_Exercise prompt_
Every line that contains "onto" must be located and copied from the data.

_Dataset content_

════

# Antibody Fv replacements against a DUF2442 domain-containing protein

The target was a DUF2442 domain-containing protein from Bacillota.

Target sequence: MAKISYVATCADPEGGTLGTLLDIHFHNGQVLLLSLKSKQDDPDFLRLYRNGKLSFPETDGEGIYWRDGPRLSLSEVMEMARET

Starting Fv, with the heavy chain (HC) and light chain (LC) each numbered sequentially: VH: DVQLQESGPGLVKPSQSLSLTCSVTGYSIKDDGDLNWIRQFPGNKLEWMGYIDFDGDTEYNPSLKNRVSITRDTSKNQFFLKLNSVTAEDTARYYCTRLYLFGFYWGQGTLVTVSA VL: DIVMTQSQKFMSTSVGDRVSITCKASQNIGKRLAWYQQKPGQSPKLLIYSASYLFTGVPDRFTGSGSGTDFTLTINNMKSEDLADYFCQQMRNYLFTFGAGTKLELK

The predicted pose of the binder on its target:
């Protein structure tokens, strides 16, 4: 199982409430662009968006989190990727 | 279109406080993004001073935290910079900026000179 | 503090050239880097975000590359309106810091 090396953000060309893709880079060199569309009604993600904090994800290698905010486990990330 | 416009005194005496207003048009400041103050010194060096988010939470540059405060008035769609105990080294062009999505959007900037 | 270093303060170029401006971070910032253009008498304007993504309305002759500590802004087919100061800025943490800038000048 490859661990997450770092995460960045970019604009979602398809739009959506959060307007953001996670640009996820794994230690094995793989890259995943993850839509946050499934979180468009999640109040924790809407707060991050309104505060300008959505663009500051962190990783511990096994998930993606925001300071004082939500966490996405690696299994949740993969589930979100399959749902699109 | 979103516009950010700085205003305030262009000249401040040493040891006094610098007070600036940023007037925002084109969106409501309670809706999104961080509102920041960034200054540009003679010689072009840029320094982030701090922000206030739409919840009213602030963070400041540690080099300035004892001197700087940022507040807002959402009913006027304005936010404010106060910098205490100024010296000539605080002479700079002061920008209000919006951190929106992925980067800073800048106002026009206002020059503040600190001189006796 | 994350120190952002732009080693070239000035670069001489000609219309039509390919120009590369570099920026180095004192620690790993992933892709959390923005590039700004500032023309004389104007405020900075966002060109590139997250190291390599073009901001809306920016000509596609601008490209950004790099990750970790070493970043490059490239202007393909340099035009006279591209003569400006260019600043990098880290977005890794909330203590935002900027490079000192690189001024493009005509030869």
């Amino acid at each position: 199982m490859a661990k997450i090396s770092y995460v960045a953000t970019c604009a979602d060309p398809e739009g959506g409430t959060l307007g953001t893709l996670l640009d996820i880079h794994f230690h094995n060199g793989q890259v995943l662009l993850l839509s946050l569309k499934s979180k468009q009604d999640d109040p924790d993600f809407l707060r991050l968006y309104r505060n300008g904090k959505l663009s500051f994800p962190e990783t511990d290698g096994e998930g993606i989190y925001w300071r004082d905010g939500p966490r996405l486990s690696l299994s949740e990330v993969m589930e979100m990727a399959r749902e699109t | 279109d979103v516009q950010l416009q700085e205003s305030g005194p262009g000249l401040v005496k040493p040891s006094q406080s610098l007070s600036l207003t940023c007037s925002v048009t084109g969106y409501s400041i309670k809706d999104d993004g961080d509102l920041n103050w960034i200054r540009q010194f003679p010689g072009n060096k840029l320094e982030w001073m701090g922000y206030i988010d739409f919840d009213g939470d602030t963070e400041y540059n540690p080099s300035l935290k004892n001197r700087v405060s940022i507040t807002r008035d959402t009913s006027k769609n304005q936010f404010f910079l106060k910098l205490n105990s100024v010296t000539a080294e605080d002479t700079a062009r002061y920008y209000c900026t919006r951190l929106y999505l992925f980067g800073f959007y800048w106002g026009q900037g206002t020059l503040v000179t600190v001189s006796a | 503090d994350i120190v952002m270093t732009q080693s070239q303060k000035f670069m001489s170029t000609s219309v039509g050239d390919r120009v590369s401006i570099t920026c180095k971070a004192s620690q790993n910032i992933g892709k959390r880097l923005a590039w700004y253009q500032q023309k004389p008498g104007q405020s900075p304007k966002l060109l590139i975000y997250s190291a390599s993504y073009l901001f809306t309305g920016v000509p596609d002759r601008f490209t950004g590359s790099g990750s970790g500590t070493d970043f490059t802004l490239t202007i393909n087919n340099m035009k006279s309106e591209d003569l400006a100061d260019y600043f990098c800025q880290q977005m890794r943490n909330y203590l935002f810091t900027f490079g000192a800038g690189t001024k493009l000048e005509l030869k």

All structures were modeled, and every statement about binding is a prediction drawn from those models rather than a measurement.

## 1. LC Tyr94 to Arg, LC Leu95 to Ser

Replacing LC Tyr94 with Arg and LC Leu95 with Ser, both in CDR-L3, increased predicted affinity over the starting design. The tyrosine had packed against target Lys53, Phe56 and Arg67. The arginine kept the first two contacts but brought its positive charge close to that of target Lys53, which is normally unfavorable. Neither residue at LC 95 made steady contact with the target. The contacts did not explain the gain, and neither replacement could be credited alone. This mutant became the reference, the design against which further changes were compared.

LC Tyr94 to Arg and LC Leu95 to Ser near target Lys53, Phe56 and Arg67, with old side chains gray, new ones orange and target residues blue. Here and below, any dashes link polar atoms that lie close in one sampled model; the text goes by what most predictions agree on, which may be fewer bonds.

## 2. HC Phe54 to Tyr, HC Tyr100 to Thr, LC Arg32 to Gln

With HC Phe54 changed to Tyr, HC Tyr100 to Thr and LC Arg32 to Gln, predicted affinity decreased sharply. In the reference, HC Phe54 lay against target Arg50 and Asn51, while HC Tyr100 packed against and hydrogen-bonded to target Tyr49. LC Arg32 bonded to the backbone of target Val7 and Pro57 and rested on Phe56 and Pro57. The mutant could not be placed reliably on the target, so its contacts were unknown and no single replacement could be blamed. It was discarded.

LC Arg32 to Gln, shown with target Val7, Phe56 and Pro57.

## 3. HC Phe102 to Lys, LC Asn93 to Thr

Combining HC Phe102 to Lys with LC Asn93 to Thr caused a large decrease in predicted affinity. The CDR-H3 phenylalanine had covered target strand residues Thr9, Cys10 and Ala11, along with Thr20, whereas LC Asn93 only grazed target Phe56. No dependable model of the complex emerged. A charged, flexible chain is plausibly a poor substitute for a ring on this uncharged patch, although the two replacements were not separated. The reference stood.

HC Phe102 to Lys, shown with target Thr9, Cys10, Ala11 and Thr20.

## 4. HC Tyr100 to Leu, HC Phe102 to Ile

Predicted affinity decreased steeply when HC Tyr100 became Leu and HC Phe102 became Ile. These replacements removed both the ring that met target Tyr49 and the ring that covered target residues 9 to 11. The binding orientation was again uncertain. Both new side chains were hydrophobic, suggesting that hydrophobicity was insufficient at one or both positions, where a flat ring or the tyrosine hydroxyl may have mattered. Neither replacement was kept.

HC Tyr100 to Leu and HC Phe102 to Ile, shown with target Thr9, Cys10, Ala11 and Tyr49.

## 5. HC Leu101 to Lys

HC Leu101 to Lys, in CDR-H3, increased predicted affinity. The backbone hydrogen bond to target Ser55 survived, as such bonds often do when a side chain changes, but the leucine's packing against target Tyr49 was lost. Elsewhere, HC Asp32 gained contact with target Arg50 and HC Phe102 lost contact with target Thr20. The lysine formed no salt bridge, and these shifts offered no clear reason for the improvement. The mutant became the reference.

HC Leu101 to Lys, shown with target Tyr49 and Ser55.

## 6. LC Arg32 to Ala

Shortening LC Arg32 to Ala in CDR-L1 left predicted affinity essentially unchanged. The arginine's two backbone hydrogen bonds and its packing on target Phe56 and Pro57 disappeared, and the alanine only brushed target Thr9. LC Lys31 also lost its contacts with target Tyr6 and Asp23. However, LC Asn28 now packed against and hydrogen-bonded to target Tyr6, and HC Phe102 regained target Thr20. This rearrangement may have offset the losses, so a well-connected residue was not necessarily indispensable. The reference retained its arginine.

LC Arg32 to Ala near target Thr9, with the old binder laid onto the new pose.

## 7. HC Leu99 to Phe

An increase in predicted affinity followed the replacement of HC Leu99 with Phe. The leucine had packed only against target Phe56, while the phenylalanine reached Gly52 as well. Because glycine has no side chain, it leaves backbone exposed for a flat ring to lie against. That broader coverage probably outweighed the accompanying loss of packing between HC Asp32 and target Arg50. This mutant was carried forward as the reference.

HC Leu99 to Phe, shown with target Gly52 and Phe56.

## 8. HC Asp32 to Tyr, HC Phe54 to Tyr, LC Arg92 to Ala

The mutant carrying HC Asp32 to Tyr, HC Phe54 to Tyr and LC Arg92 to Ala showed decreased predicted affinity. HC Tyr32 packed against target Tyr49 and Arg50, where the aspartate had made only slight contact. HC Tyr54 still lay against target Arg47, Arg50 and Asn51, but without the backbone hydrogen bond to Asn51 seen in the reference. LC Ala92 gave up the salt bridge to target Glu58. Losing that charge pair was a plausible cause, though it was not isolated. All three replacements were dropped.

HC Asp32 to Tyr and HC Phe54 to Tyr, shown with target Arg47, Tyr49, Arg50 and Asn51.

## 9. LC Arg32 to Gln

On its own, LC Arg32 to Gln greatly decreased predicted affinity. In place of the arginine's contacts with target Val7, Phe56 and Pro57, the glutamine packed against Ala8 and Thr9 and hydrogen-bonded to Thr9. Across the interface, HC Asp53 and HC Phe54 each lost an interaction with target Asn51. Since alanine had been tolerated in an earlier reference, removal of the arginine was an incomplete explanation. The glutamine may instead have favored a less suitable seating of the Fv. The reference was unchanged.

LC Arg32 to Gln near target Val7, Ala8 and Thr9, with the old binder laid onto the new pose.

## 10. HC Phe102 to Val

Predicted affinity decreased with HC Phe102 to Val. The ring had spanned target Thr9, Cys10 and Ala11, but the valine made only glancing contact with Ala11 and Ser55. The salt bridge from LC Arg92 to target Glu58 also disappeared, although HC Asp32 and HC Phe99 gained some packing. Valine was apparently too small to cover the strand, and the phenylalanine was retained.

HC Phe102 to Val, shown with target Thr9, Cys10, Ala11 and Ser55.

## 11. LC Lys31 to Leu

════

_Result of the exercise_
LC Arg32 to Ala near target Thr9, with the old binder laid onto the new pose.
LC Arg32 to Gln near target Val7, Ala8 and Thr9, with the old binder laid onto the new pose.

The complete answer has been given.